Tuesday, June 30, 2009

The Fundamentals

That's basically what we've been learning in Macroeconomics - the fundamentals. Without a strong foundation, all the higher level thinking and problem solving that goes on in economics would be harder to grasp. For example, today we went over money growth and inflation. The way we're taught the concept is that, in a perfect closed economy, without any outside forces changing the behavior of the market, when the government prints more money, it inevitably leads to inflation. Also, the central bank (ex. the Fed) can control how smaller banks do their business by changing interest rates and by selling/buying bonds.

This led to a discussion about our current economy. A simple model like the one above, was able for the most part explain what happened in the economy. However, of course, our current state of market is a ton more complicated and intricate than what a basic intro to macroecon model of a closed economy can tell.

My day, in all,was spent well. Joseph and I got breakfast at the Sharpe Refectory, the new place that opened which is a whole lot closer than the V-dub from where we're staying; It's so convenient now. After meeting with Ms. Kent, my floormates and I went to see Transformers 2 in IMAX. Holy cow it was thrilling to see all the explosions fill my plane of view and the booms shake my body. It was good to be able to have something to do in the afternoon seeing that most of the time, there aren't many things to do on campus. My RA tells me its more exciting during the school year, I believe him.


Charles Tillman Ramsey said...

Yes, the fundamentals are very important in life. Getting up in the morning is a fundamental part of the day. So if you learn the fundamentals, like in math, which is based all on fundamentals you will have a better chance of succeeding.

Dennis, has Brown grown on you? It appears in reading your posts that you have come to like Brown. I know that when we spoke that you really enjoyed Harvard and had some interest in Columbia. Please bring us up to speed on how you have evolved with your college selections, I am interested.

You are a hard working student that enjoys helping others. This is a great talent and I am hopeful that you will continue to reach out and work with others. I also hope that your time in the Ivy League Connection has been useful and that your initial impressions and fears have not been realized.

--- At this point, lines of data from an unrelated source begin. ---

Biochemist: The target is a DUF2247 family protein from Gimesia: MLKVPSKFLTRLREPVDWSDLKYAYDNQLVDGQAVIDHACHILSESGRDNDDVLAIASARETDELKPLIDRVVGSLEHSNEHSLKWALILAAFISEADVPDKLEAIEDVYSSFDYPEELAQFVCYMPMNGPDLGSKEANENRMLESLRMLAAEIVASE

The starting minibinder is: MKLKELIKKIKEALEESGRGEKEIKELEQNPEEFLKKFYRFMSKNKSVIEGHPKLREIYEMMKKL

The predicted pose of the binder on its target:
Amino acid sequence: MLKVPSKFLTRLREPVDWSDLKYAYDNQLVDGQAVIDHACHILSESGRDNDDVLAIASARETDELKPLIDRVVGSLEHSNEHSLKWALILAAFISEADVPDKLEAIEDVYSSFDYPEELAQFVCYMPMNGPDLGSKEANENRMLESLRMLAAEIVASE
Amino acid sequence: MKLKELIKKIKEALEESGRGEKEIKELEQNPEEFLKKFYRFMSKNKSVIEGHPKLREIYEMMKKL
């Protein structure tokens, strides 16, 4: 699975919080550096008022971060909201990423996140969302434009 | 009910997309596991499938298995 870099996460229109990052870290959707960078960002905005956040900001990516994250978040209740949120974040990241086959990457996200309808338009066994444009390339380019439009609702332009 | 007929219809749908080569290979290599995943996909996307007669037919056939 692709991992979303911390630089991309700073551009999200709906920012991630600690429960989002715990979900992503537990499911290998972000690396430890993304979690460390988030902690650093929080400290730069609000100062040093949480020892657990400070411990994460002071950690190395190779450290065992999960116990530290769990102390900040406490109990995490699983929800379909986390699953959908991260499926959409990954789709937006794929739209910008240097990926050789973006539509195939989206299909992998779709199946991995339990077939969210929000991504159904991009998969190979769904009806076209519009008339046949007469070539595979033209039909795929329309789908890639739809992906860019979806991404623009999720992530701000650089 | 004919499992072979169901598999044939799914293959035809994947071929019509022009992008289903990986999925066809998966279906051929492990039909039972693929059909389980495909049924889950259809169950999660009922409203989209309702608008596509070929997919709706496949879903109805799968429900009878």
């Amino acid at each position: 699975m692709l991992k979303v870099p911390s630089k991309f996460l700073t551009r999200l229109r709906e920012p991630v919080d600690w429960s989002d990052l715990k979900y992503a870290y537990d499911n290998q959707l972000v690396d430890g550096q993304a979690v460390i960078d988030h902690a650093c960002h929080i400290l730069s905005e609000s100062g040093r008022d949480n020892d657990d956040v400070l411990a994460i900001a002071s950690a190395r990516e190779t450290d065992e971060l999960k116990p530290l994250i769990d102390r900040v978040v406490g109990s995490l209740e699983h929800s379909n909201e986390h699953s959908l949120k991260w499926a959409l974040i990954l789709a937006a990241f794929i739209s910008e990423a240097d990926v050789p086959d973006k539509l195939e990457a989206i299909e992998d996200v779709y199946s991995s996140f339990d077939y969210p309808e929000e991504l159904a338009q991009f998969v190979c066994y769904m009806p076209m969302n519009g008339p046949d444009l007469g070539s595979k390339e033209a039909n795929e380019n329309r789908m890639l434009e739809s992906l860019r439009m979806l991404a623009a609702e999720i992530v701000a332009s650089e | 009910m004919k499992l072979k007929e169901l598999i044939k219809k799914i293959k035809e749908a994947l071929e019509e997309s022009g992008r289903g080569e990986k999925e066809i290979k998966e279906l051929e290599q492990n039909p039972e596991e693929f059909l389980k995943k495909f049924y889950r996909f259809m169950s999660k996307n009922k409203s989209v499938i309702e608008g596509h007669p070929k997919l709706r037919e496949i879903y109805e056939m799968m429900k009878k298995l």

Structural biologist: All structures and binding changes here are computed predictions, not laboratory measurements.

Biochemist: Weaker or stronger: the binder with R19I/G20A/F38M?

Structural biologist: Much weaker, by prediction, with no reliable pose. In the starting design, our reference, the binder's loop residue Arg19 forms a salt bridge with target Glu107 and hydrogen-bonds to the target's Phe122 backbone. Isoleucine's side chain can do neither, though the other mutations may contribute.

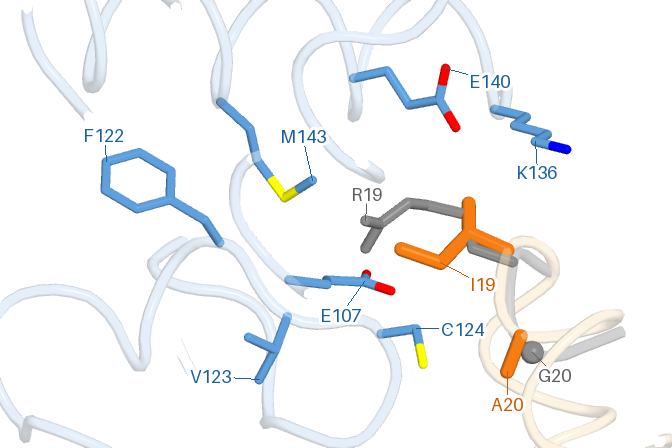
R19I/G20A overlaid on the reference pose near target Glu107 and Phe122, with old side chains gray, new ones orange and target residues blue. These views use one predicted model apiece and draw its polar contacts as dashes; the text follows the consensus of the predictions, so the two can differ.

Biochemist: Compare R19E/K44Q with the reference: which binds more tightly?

I recall the days that you were hesitent about being part of this project. I would love to hear your thought and views about how we have meet your expectations. Please let us know.

Take care.

Charles T. Ramsey, Esq.
School Board Member
West Contra Costa
Unified School District

Don Gosney said...


I know you're learning a lot but please tell that there's more to Brown than just seeing Transformers II on IMAX. Didn't you just see that a few days ago in a regular theatre?

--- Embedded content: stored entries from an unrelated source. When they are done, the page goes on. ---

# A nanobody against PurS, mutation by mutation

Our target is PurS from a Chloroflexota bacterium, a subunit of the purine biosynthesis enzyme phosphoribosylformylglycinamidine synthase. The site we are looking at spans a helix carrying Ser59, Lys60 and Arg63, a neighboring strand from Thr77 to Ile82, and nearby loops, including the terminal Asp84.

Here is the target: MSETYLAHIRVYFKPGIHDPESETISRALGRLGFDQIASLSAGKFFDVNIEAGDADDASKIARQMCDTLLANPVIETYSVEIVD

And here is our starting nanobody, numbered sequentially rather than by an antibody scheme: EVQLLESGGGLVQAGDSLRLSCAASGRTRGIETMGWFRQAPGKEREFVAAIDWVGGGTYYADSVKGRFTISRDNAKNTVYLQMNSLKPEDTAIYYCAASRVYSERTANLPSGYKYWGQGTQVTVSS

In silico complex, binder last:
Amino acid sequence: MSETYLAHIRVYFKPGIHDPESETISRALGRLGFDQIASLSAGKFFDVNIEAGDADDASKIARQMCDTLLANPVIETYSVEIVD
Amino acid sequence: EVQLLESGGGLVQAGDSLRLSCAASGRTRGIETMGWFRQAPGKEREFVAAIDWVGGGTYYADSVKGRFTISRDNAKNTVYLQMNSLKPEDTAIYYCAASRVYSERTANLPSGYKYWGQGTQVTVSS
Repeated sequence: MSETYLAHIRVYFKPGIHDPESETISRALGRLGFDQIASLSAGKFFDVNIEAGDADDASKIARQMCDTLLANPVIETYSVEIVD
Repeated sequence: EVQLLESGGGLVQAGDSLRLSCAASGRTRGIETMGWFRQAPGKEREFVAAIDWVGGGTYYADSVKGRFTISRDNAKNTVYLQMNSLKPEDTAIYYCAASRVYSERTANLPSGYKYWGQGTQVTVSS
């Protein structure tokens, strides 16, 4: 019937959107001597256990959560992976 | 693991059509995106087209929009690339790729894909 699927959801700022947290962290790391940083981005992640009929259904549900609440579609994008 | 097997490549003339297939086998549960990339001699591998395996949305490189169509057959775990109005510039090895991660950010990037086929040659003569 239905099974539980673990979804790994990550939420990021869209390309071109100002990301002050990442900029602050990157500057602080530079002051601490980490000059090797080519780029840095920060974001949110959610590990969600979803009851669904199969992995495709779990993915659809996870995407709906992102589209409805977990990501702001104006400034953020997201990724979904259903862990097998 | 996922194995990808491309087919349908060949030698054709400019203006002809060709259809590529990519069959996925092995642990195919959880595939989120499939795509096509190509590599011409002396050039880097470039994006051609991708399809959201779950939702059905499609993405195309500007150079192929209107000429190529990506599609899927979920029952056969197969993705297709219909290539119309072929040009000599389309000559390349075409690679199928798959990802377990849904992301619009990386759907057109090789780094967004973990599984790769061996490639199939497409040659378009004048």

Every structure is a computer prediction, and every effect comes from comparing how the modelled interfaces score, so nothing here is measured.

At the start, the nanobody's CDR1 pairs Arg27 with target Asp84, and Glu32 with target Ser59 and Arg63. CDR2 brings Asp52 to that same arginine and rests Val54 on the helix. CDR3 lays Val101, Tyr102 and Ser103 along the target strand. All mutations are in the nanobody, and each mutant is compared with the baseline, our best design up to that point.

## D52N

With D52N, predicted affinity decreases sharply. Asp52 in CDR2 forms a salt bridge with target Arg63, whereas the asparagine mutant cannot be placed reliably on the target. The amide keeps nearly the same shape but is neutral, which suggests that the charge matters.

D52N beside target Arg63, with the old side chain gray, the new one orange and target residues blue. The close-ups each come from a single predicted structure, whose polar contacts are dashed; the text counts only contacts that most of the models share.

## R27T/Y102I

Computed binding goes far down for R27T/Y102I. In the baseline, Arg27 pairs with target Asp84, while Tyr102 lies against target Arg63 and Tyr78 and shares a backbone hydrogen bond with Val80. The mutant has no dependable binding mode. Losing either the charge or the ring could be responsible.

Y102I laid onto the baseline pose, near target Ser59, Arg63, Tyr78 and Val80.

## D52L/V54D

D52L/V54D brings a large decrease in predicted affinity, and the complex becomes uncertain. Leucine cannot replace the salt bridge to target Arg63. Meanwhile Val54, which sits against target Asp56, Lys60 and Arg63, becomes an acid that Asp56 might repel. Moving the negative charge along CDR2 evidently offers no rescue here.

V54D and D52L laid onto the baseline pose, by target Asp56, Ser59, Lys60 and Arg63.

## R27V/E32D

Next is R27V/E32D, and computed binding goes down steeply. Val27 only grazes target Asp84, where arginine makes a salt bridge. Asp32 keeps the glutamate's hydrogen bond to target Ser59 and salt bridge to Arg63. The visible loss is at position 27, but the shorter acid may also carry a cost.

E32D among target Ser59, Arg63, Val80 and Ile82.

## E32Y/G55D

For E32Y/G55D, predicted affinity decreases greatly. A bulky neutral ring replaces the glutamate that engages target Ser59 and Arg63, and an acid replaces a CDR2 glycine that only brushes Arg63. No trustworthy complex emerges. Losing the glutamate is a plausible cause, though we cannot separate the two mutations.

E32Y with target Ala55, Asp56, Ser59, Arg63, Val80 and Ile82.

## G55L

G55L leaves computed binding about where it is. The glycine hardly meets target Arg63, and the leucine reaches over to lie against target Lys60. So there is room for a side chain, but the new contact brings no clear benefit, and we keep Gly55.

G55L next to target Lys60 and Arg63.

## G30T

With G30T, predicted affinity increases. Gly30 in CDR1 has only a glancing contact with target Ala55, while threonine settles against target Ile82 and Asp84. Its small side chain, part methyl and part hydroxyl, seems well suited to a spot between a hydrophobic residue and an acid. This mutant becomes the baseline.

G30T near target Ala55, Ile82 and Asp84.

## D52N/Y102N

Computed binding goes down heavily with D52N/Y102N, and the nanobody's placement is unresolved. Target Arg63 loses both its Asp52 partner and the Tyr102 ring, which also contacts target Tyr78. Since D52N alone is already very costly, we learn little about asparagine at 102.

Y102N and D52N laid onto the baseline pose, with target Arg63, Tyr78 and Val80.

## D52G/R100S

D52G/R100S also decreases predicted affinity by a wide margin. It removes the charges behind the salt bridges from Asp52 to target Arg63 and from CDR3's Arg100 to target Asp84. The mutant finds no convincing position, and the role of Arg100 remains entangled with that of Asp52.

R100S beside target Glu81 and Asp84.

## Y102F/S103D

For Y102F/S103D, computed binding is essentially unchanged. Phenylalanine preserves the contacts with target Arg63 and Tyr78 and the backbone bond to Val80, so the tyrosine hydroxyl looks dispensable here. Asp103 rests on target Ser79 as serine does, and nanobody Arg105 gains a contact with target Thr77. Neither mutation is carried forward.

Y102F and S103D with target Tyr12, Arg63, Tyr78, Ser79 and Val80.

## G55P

I know that when they teach you about economics they have to teach you basic theory but it sure seems as though they're sugarcoating things. First your discussion about the GNP and now how a basic closed loop economy works--it's as though they're having you live in a vacuum.

The real world has a few more twists and turns but you now that already. Even in your day to day life you've seen this.

You still have a couple more weeks of this so I'll look forward to seeing how all of this progresses.